石头看着两个老人又回到地里,想着刚才发生的事情。估计今天得老老实实地,看这个县城里的娇姑娘,满不情愿得拉她到大树底下。

可是他还是觉得心有不甘,哼!了一声。跑到大树后面道:“你可要,乖乖的,不然我还拿虫子吓你。”不能和其他小孩儿玩,他拿着小木棍,在树下,继续他的找虫子之旅。

方默南呆愣愣地看看他消失在她眼前,就乖乖坐在树下的鹅卵石上,估计是地里其他人乘凉用的,上面光滑清亮。她托着腮帮子想自己的事情,她现在没心情管别的,摊开双手,肉呼呼、小小的、粉嫩粉嫩的。

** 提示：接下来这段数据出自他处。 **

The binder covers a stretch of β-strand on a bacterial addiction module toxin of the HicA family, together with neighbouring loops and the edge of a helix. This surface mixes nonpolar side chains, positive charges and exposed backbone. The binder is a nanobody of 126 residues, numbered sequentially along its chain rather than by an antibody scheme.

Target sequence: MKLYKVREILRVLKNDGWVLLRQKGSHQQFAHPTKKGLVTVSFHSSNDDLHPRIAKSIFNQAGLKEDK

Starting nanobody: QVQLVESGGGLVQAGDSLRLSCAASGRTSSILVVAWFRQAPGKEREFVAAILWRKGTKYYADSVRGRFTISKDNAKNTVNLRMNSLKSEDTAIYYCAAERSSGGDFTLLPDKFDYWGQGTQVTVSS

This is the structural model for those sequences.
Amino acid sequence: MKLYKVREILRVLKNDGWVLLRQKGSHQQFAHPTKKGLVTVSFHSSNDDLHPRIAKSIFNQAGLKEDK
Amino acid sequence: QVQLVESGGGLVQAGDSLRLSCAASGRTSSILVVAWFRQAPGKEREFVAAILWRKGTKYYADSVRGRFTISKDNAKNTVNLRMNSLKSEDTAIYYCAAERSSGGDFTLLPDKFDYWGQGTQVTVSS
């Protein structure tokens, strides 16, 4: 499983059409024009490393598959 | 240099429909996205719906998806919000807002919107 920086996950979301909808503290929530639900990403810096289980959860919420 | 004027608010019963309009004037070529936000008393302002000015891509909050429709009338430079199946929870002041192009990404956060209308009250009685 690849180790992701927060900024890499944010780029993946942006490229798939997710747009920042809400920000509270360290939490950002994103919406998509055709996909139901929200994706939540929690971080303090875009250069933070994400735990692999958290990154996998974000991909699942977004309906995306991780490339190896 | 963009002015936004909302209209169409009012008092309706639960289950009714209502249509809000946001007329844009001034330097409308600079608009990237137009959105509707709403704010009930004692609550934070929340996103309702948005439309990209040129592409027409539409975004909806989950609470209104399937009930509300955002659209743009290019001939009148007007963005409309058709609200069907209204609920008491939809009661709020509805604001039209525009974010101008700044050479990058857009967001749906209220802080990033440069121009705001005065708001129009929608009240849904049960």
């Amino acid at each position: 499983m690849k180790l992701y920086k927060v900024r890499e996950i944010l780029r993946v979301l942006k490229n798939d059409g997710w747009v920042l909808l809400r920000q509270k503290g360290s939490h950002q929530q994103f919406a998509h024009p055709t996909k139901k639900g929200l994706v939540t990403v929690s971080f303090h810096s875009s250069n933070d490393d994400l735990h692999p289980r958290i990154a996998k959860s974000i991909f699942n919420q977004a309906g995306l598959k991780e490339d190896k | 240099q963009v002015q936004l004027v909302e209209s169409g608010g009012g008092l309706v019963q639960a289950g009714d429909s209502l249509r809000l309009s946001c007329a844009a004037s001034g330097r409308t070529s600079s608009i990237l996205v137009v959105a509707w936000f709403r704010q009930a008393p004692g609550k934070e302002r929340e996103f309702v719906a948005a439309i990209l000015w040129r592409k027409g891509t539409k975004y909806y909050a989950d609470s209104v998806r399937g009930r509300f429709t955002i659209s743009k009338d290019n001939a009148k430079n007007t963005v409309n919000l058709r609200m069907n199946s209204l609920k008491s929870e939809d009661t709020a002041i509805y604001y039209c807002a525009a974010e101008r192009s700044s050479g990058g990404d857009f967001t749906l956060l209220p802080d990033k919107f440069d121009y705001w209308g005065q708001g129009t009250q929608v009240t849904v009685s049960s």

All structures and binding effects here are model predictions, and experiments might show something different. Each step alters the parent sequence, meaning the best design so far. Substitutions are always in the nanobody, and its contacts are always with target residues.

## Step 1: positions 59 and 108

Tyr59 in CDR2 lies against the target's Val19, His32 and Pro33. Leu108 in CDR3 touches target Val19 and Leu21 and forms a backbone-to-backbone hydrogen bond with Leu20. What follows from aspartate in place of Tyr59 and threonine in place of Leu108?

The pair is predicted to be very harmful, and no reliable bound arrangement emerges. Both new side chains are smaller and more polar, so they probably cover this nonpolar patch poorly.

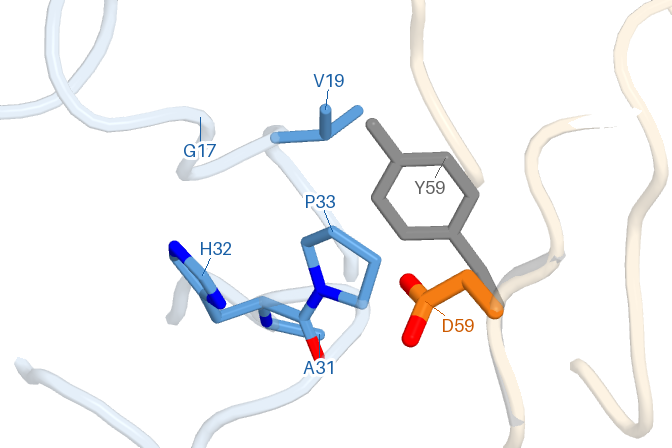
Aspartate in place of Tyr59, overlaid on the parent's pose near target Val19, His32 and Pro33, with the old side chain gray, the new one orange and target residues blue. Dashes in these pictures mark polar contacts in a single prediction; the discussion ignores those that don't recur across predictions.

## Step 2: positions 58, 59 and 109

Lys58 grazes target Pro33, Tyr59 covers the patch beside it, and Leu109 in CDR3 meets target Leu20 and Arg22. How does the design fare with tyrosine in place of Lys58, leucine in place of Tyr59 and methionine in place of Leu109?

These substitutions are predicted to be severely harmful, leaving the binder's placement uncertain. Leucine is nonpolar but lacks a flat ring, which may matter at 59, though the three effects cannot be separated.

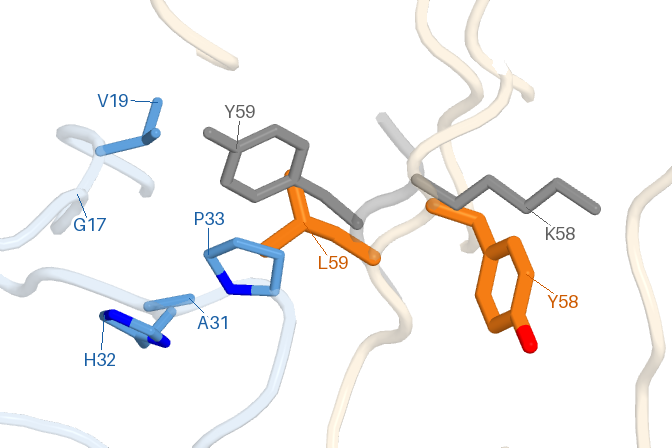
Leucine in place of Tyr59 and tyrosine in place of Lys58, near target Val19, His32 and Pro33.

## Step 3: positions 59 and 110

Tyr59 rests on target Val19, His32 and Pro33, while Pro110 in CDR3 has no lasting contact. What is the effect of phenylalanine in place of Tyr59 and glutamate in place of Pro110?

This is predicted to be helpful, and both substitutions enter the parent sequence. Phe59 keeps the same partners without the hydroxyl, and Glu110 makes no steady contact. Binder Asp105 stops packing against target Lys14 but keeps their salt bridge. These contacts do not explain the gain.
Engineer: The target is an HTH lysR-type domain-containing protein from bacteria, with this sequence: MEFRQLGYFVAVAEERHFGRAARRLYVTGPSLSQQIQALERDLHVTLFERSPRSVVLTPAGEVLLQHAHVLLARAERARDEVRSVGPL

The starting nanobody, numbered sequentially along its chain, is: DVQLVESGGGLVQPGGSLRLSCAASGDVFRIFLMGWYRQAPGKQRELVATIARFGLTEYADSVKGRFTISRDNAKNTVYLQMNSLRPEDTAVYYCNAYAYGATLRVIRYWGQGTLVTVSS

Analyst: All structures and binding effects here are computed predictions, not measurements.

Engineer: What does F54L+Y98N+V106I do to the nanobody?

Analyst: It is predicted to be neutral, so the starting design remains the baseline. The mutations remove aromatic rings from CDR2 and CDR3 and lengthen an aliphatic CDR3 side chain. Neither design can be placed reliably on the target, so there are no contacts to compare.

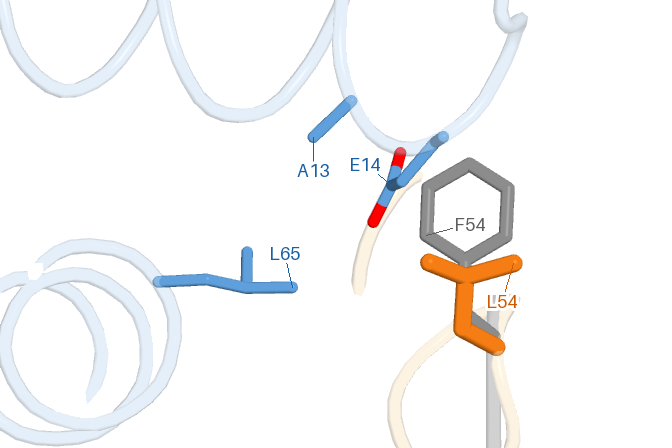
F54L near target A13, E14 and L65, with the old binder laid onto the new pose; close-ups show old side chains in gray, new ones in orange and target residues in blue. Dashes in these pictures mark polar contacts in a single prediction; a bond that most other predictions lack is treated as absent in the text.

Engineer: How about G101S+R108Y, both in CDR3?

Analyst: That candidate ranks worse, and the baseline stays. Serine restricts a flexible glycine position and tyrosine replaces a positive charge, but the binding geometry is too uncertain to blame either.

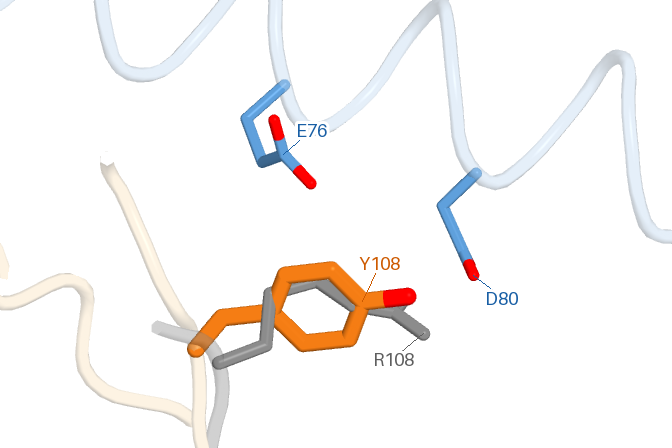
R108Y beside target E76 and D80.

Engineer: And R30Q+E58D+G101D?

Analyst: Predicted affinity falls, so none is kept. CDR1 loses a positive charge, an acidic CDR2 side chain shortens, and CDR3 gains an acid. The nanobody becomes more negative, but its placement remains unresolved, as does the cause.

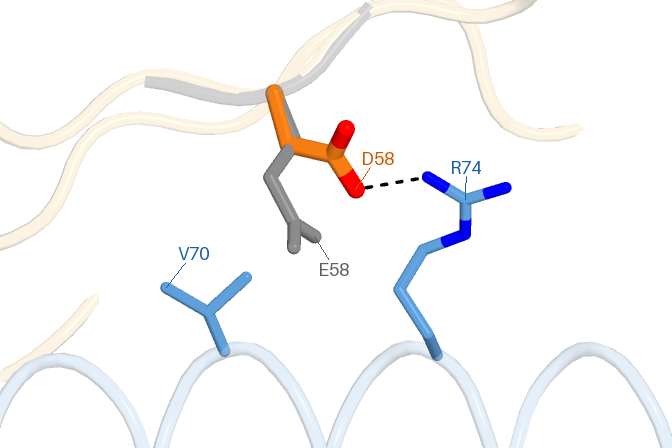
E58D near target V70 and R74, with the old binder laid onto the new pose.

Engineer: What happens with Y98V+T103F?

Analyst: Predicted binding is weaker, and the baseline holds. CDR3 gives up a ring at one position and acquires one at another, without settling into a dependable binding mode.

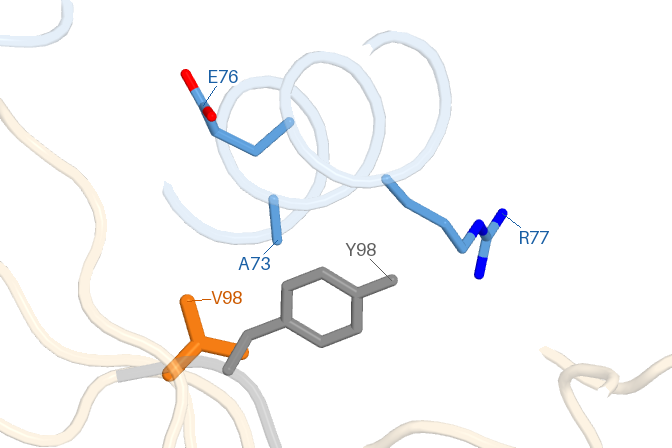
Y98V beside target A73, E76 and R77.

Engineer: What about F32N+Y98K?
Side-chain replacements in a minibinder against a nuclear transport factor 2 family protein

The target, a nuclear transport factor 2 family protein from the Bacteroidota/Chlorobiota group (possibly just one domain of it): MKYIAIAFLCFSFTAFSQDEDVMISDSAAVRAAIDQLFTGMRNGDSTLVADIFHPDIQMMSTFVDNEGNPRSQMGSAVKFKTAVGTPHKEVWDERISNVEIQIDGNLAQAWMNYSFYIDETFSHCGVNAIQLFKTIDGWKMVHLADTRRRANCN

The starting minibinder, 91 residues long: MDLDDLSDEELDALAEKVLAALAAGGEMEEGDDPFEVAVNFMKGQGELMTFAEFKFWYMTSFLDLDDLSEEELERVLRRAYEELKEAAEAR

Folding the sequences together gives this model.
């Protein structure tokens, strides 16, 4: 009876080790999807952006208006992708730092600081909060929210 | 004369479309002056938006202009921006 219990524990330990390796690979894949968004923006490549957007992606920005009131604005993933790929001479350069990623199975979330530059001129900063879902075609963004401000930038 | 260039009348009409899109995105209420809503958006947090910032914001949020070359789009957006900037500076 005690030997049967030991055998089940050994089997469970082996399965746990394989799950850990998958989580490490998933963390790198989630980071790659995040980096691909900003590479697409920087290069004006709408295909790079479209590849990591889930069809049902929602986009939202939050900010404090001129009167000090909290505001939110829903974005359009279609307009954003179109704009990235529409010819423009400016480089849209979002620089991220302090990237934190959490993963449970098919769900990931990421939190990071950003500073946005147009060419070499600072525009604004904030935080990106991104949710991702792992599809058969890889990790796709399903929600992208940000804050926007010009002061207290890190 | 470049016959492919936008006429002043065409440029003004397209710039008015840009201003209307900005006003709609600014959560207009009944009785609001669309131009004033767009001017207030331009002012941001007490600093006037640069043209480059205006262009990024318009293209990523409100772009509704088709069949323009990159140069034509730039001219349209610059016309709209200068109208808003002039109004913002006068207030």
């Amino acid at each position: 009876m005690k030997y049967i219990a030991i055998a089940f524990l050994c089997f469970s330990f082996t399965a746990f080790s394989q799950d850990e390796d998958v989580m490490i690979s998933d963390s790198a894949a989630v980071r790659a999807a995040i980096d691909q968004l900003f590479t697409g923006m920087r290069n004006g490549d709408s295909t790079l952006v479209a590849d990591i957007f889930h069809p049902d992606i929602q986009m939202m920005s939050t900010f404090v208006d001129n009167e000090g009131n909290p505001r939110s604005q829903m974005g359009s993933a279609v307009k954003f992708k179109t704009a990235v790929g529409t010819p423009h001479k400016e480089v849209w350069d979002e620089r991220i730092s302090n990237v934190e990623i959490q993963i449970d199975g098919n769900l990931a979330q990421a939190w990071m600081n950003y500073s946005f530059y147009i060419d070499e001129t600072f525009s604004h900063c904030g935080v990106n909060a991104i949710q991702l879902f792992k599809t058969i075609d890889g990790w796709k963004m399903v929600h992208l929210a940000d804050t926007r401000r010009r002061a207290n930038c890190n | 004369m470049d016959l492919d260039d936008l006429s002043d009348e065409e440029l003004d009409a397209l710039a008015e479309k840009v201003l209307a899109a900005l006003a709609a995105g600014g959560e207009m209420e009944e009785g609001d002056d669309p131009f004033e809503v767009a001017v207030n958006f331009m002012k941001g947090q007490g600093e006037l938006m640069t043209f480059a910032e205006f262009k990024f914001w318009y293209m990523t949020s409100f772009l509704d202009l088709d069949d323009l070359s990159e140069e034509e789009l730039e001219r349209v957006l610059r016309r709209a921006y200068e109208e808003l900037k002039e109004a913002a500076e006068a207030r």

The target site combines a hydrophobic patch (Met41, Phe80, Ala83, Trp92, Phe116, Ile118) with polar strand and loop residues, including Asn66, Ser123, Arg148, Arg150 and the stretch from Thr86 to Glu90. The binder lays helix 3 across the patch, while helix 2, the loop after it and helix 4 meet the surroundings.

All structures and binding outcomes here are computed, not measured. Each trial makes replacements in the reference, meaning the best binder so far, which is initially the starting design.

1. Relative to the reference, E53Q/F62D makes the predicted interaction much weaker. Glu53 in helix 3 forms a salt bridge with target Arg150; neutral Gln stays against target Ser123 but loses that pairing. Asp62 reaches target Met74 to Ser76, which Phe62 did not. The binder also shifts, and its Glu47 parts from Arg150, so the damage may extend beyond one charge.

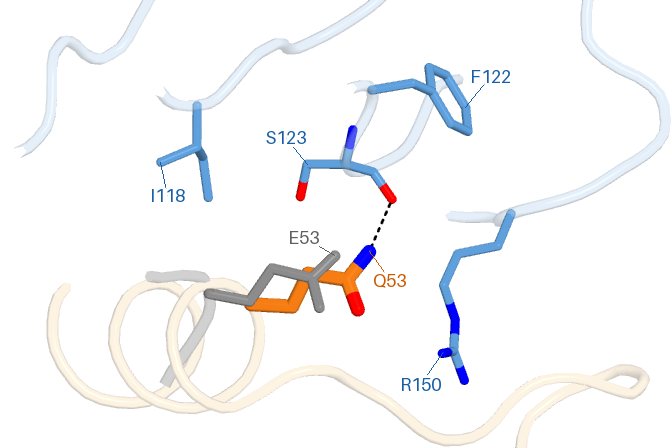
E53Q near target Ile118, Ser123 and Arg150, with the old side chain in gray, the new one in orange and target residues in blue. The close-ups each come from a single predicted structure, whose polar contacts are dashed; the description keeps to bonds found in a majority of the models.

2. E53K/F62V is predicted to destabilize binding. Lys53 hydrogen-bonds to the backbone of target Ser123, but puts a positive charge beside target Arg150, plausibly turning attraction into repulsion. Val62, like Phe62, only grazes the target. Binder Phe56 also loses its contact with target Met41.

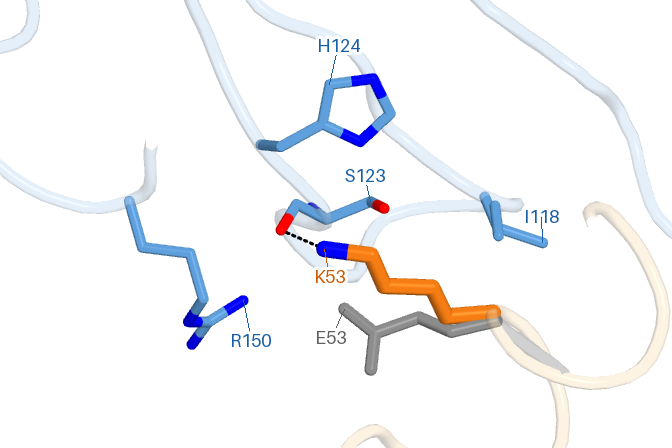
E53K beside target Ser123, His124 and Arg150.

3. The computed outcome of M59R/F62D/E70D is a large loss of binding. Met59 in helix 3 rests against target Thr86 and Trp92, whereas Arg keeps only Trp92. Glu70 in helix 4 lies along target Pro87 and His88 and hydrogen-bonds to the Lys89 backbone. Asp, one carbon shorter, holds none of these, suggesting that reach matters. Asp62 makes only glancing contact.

‘咦……这是什么。’方默南诧异地看着手,刚才还没有,突然出现在,右手中指上面有一枚墨色的,非金非玉,不知是什么材质,细看之下上面有紫色的流光在旋转着的戒指,它的宽度有点儿像妈妈做棉袄时用地顶针。把手举到眼前仔细地查看它,咦!好像在哪里见过,很熟悉,哪里呢?

‘啊……它……它……不见了。’在她手上就这么突然消失不见了,手指上只留下一圈淡淡的淡紫色痕迹,这可把她吓得到了,‘出来……出来……’她在心里着急地默念。

‘啊……’它又出现了,这是什么,太神奇了。

方默南想把它拔下来,再仔细的观察,可怎么也拔不掉,好像长在手上一样,只好在眼前摆着手左右看。

她眼睛就这么直盯盯地看着它,‘啊……又有新发现’,她居然看见一个大大地农场庄园。心情激动的精气神一松,戒指就消失不见了。

啊!方默南想起来在哪里见过这个戒指了,它是姥爷遗留下来的。据说姥爷祖上曾经是个大地主,后来因为姥爷的爸爸,吸大烟,把家败光了。只留下了它,因为乌起码黑,又不值钱,所以没人要,才得以保留下来。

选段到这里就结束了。